= Petrolithium =

Petrolithium is lithium derived from petroleum brine, the mineral-rich salt solution that is brought to the surface during oil and gas production and exploration.

Oil companies manage petroleum brine as a waste product, usually by reinjecting the brine back into the ground for enhanced oil recovery or disposal. A small percent is also used for "beneficial reuse," which can include production of drilling fluids, irrigation or dust and ice control.

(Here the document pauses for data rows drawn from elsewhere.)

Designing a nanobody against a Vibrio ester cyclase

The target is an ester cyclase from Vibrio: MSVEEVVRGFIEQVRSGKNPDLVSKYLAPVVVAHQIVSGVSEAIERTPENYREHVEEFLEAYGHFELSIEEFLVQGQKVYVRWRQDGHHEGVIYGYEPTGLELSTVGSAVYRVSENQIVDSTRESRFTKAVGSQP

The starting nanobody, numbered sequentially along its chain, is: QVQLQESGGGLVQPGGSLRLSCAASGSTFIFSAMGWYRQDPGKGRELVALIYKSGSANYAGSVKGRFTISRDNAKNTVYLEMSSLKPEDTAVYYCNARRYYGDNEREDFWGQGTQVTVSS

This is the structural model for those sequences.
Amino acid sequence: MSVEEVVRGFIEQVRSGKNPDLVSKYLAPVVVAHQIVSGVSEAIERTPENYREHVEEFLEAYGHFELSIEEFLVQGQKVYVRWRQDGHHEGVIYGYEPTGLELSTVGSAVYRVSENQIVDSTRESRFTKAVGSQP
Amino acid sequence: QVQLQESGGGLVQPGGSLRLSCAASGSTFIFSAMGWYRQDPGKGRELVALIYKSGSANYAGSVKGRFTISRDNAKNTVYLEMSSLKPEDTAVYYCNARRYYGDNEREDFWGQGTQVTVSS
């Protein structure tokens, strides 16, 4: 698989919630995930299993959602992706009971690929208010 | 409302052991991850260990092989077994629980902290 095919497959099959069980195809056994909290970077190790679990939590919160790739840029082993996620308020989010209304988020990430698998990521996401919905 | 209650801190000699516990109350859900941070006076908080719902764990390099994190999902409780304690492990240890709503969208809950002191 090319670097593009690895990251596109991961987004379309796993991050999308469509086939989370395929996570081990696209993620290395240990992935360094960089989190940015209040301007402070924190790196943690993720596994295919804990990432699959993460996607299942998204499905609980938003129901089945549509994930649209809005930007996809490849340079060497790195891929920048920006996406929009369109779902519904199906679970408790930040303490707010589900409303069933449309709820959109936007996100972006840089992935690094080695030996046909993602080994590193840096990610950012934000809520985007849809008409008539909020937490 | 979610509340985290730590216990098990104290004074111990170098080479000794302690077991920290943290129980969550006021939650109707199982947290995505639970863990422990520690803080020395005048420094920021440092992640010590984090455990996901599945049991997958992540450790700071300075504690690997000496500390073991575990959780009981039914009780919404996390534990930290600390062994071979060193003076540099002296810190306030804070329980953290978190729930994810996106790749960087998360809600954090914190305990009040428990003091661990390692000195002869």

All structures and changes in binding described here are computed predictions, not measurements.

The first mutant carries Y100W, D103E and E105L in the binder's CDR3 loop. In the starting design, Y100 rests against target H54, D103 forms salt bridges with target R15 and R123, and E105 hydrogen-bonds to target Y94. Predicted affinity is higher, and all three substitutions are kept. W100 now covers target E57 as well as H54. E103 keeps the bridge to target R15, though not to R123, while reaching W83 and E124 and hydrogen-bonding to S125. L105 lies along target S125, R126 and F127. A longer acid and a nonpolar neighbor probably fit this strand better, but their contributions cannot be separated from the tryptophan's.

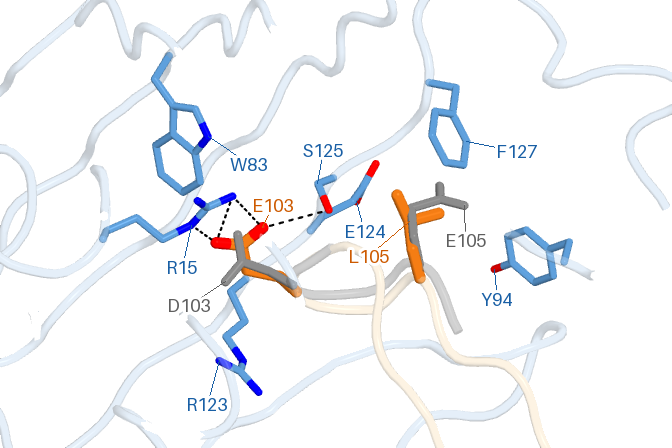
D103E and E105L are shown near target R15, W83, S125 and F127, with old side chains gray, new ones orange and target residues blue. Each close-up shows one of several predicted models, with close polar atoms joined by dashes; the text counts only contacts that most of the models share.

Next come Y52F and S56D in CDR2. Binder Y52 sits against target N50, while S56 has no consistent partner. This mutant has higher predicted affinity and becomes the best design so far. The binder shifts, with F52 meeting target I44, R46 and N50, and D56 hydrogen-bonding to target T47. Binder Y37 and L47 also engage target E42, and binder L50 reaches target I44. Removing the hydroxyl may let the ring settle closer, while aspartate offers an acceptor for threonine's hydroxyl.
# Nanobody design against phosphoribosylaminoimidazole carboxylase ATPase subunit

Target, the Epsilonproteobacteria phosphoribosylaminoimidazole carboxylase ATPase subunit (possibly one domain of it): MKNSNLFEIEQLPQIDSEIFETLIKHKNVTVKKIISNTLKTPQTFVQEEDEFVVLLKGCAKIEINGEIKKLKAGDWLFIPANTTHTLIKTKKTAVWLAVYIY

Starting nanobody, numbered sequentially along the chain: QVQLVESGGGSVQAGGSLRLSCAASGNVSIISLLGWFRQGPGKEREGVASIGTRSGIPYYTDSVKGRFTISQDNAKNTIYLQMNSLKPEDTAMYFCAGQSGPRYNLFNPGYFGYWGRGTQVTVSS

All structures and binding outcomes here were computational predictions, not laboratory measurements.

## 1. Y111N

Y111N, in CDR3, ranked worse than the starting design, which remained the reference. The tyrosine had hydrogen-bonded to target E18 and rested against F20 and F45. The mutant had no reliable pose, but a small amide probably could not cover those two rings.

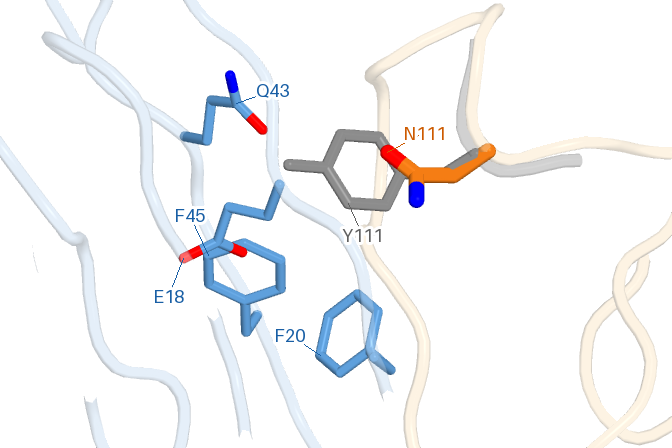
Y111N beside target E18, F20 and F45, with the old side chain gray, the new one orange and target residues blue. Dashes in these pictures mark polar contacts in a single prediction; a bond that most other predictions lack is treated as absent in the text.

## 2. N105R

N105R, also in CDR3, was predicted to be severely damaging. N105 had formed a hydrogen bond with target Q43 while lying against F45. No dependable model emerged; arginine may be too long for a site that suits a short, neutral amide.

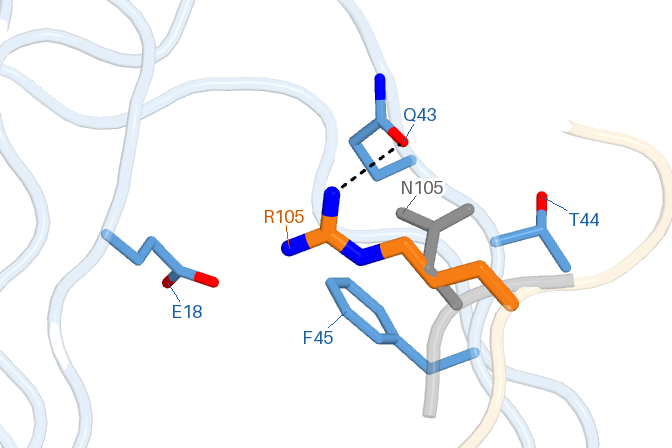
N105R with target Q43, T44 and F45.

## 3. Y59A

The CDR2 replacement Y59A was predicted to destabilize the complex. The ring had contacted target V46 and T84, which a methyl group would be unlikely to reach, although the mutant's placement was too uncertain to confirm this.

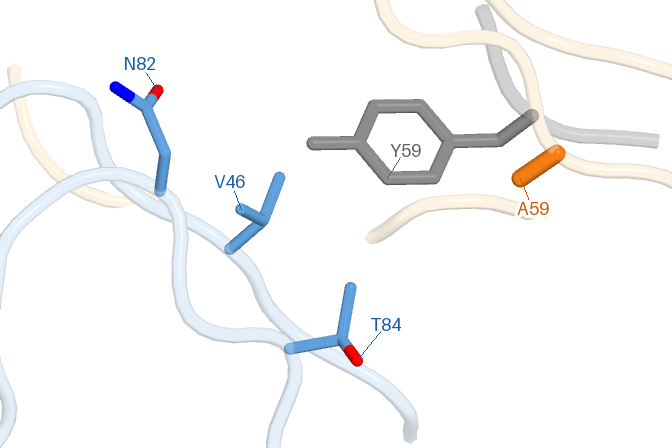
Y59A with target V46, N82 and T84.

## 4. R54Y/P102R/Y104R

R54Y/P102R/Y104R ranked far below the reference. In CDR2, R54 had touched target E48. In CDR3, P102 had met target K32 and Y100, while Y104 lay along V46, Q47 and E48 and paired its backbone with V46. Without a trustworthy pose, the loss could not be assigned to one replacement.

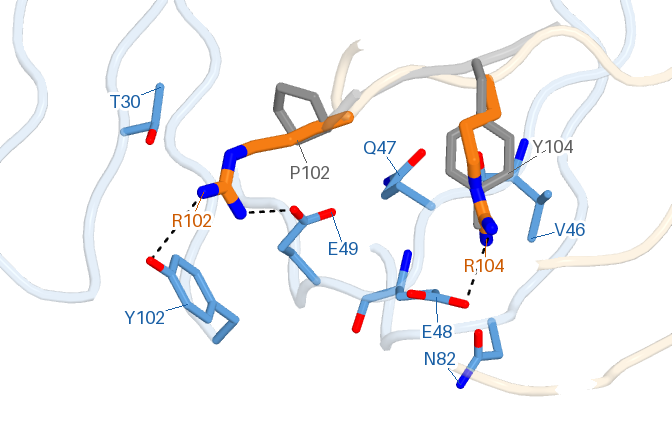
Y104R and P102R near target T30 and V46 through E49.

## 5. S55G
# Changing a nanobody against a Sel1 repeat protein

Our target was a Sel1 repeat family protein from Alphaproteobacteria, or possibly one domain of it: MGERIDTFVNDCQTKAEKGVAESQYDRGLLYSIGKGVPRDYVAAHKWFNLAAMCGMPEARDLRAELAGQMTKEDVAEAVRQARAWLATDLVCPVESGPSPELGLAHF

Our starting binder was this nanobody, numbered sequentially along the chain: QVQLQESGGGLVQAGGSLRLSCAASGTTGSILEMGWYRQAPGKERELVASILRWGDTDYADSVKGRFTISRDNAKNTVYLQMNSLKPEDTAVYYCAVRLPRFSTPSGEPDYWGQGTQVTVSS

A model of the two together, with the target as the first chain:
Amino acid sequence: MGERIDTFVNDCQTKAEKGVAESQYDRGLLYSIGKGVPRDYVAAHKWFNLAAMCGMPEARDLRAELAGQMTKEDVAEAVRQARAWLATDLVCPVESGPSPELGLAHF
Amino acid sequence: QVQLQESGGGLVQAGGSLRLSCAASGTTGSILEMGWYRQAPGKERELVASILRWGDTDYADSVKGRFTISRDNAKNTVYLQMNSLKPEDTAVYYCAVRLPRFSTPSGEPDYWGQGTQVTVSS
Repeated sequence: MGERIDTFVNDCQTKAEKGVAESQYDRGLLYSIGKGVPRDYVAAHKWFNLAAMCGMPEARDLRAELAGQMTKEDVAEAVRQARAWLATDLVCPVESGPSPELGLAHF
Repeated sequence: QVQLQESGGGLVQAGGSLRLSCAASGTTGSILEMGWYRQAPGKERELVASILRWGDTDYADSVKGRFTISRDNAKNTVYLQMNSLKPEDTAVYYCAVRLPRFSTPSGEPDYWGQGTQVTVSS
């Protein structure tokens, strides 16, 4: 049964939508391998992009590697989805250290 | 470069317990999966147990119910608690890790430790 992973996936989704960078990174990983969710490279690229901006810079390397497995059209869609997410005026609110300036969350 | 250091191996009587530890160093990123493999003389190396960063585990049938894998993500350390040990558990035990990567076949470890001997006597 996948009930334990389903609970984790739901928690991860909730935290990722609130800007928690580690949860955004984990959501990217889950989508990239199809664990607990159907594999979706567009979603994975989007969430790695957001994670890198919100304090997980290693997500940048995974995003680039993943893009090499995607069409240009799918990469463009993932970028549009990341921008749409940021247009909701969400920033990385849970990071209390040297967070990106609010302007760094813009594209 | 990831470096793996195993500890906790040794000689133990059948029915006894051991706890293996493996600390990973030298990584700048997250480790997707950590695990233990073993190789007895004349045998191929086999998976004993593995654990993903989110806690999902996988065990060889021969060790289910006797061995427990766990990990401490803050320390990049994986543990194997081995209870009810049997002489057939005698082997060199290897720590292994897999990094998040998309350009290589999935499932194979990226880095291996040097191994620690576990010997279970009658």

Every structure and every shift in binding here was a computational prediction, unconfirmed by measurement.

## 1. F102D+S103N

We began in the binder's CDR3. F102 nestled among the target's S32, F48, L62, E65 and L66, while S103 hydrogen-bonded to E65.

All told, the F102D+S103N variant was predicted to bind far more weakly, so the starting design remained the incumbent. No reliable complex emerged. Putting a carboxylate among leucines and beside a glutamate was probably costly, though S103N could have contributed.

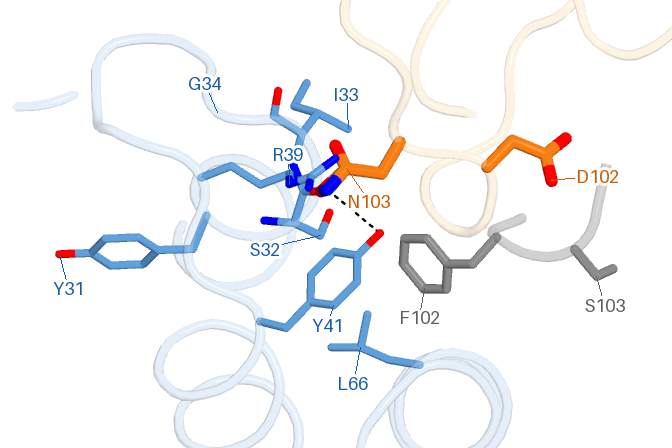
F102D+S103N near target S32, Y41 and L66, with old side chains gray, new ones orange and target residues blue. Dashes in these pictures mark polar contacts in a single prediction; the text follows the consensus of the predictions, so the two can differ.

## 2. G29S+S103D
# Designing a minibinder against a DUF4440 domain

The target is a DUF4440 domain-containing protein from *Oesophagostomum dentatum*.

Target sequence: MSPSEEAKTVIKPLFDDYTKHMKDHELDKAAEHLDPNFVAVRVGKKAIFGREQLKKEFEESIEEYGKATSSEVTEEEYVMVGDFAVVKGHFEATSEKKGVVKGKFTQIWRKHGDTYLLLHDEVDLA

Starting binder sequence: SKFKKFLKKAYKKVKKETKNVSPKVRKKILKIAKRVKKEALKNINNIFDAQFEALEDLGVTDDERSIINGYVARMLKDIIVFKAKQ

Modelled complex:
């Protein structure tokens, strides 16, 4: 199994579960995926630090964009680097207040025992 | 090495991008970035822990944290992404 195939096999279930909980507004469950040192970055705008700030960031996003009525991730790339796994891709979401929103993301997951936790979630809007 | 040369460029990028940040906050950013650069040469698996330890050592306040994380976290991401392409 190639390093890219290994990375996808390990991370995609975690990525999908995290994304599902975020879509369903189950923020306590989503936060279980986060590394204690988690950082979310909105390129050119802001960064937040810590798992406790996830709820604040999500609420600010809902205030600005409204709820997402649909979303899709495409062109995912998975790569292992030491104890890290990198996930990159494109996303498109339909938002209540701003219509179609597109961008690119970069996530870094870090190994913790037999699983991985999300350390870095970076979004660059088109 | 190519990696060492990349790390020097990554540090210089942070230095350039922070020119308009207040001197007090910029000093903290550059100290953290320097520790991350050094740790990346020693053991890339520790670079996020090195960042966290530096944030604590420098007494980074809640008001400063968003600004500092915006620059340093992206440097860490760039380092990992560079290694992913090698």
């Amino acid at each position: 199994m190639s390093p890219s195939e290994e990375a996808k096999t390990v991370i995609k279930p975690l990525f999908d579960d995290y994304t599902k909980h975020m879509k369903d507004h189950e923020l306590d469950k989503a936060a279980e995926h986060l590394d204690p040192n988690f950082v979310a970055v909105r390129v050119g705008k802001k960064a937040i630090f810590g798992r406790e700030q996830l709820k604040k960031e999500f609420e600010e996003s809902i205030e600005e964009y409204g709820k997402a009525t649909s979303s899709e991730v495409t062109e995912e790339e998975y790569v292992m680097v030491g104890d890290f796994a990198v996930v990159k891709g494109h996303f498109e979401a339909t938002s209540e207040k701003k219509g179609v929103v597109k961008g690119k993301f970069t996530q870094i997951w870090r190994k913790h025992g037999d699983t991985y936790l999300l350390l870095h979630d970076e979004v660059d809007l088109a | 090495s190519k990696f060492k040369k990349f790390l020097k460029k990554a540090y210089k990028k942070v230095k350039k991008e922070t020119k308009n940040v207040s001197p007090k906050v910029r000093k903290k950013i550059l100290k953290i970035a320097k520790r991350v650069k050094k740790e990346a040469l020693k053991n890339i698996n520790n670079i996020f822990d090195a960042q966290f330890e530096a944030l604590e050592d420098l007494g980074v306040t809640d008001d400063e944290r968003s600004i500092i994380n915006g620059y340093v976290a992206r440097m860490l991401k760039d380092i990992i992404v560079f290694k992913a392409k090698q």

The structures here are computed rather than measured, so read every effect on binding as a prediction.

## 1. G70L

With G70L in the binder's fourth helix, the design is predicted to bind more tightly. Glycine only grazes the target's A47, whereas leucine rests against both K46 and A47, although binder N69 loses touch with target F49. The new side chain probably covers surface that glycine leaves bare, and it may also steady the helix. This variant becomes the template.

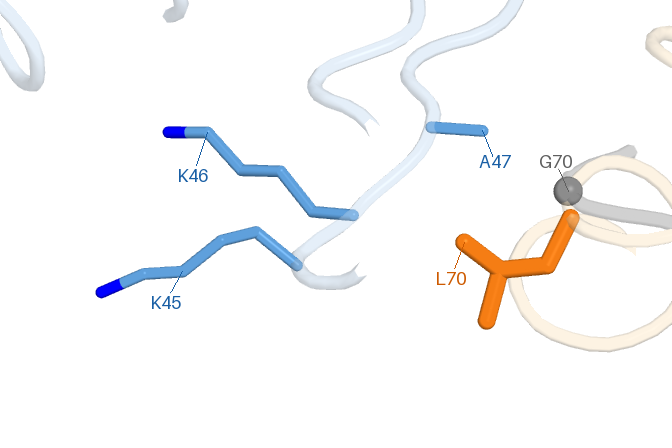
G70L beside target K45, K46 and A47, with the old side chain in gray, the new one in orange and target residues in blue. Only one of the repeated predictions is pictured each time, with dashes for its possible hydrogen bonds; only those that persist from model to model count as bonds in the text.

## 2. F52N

In recent years, several companies have explored technologies to extract the abundant minerals that are found in brines, including from petroleum brine. These minerals include lithium, silicon, magnesium and potassium.
== Process ==

Petrolithium is extracted using a patented nanofiltration process that allows for rapid extraction of lithium. Lithium chloride is separated from the oilfield wastewater in a matter of hours, rather than the months or years required in conventional extraction methods of solar evaporation or hard-rock mining.

== Companies ==
Several companies have explored lithium extraction technologies from brines. In 2012, California-based Simbol Materials developed a technology to separate lithium from brine produced by geothermal power plants. In 2013, Korean multinational steel company Posco developed a method to extract the mineral from continental brine. In 2017, MGX Minerals is developing a technology to extract lithium from petroleum brine. The company is building a pilot plant that would process 300 barrels per day.